Under U.S. federal income tax law, an Exchanging Investor that exchanges Existing Notes for the Exchange Consideration and is otherwise not eligible to provide an IRS Form W-9 must claim an exemption from U.S. withholding tax on payments or deliveries attributable to accrued and unpaid interest. Any Exchanging Investor (which is not an intermediary or a foreign partnership or other foreign flow-through entity providing a Form W-8IMY) that claims such an exemption under the so-called “portfolio interest exemption” is hereby deemed to represent and certify to the statements in clause D below (along with the providing the applicable IRS Form W-8BEN or W-8BEN-E). However, if the Exchanging Investor is an intermediary, a foreign partnership or other flow-through entity, then (i) the Exchanging Investor shall provide an IRS Form W-8IMY (with underlying IRS Form W-8BEN or W-8BENE, as applicable (or other applicable forms) from each of its partners/members/beneficial owners) to the Company and (ii) the following adjustments in clause A, clause B and clause C will be made to clause D (with any appropriate adjustments to be made in the case of tiered intermediaries or tiered partnerships or flow-through entities):

 

A.The following representation will be provided as applied to the Exchanging Investor:
·record ownership under Clause I.
B.The following representations will be provided as applied to the partners, members or beneficial owners claiming the portfolio interest exemption:
·beneficial ownership under Clause I,
·the status in Clause III, and
·the status in Clause IV.
C.The following representation will be provided as applied to the undersigned as well as the partners, members or beneficial owners claiming the portfolio interest exemption:
·the status in Clause II.
D.The following representation will be provided as applied to the Exchanging Investor:
I.It is the sole record and beneficial owner of the Existing Notes in respect of which it is providing this certification.

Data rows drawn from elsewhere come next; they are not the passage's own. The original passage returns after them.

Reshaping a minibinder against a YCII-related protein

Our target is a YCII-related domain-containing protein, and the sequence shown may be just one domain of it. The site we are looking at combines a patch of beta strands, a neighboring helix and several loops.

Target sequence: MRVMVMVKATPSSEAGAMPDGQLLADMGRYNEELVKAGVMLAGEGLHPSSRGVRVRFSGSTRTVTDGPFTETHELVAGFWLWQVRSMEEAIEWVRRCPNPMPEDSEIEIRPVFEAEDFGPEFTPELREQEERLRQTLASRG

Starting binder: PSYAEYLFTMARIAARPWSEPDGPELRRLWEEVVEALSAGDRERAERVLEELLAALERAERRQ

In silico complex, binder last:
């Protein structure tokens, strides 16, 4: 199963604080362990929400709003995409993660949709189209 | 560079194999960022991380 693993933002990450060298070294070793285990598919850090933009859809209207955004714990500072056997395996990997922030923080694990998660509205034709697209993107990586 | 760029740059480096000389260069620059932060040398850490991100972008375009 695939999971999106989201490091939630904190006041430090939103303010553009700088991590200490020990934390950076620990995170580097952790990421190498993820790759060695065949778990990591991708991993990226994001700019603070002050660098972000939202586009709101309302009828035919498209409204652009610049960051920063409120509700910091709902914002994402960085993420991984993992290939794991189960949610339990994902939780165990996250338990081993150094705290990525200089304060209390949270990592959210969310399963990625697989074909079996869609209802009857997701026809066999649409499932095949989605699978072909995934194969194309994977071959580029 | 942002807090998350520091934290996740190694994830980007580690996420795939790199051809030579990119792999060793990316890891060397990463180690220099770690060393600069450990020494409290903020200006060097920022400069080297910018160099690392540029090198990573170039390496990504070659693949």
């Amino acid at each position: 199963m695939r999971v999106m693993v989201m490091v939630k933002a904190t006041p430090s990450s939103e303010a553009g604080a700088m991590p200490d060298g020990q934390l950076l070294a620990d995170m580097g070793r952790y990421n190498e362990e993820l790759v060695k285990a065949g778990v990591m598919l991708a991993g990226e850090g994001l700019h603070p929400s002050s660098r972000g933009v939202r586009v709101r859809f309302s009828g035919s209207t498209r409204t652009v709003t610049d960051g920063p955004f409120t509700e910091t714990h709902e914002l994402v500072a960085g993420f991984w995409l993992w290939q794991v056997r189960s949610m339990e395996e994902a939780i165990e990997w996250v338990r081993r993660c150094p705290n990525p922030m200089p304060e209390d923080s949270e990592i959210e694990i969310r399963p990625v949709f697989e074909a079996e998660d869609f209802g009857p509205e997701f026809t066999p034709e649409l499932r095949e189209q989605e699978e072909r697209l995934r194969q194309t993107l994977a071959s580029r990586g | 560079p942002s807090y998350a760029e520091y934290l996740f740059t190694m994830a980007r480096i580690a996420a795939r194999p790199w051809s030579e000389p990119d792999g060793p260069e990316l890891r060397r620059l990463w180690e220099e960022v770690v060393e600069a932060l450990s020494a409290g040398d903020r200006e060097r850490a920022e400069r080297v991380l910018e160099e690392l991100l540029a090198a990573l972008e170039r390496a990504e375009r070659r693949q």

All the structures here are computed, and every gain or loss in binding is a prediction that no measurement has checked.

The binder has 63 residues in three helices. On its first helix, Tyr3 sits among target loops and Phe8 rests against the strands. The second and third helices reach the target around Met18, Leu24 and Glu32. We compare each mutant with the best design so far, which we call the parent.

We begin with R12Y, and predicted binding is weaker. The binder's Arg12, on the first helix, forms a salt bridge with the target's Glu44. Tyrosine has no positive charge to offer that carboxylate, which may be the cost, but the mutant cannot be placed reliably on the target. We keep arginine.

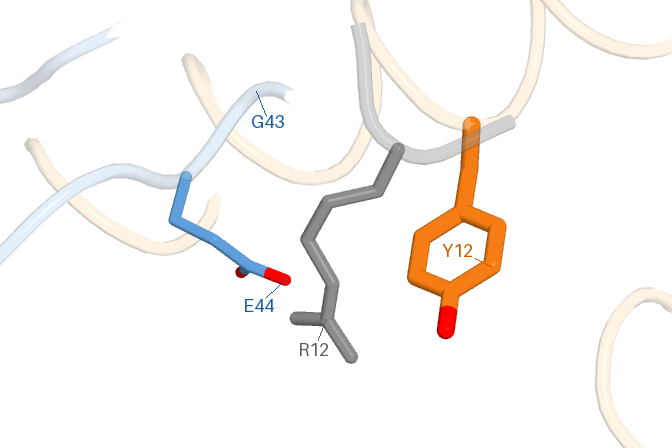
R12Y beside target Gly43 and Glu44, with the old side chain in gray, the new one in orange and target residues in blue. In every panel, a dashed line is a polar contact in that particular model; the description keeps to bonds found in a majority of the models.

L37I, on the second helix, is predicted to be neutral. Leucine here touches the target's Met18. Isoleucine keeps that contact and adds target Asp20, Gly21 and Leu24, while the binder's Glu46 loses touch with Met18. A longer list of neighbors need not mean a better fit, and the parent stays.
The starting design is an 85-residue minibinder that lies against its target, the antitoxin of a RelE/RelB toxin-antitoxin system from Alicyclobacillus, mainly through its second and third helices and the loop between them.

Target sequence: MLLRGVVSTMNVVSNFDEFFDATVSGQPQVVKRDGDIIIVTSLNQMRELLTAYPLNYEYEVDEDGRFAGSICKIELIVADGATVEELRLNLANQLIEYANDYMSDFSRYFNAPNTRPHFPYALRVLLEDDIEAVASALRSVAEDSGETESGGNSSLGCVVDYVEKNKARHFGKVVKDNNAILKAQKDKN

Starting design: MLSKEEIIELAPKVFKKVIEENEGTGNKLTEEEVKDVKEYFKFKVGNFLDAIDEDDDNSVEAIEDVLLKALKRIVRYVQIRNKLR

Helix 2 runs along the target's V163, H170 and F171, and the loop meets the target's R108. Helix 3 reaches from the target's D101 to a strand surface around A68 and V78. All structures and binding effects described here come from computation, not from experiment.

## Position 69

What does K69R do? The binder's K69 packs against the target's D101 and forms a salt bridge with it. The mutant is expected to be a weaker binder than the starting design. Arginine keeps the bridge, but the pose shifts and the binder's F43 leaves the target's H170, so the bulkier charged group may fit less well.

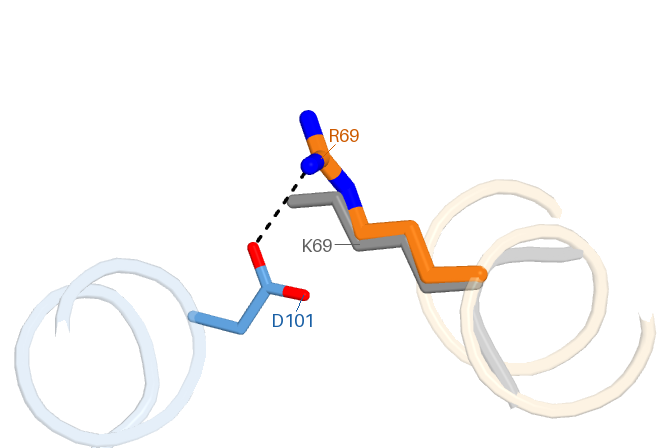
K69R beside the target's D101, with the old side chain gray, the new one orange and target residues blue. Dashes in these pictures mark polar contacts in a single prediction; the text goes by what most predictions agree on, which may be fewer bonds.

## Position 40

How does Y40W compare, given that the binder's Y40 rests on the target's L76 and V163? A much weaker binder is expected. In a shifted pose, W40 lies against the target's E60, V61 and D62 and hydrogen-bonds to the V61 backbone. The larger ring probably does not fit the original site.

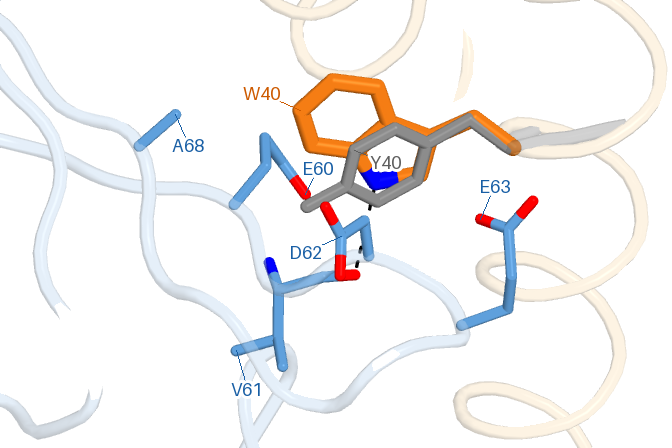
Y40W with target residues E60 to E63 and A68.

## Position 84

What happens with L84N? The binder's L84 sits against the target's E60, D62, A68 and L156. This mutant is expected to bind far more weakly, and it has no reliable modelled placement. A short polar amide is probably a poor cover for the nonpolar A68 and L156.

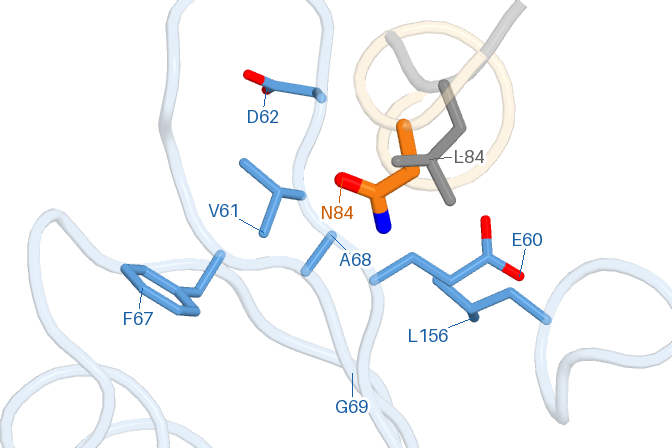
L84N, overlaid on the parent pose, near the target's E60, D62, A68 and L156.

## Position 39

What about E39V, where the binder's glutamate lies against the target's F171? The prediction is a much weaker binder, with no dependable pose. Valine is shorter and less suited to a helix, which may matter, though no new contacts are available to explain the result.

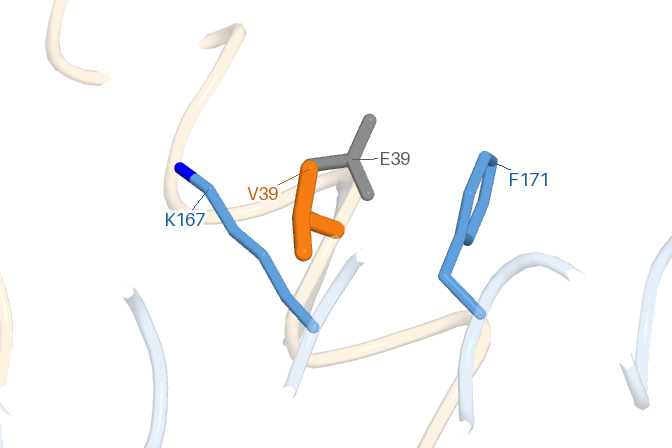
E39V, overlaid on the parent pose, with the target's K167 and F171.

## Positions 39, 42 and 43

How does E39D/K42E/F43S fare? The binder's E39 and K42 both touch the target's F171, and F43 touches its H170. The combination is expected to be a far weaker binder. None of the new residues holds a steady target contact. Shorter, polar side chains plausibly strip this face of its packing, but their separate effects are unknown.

II.It is not a “bank” (within the meaning of Section 881(c)(3)(A) of the Code).
III.It is not a “10-percent shareholder” of the Company (within the meaning of Section 881(c)(3)(B) or Section 871(h)(3)(B) of the Code).
IV.It is not a “controlled foreign corporation” (as such term is defined in Section 881(c)(3)(C) of the Code) related to the Company (within the meaning of Section 864(d)(4) of the Code).]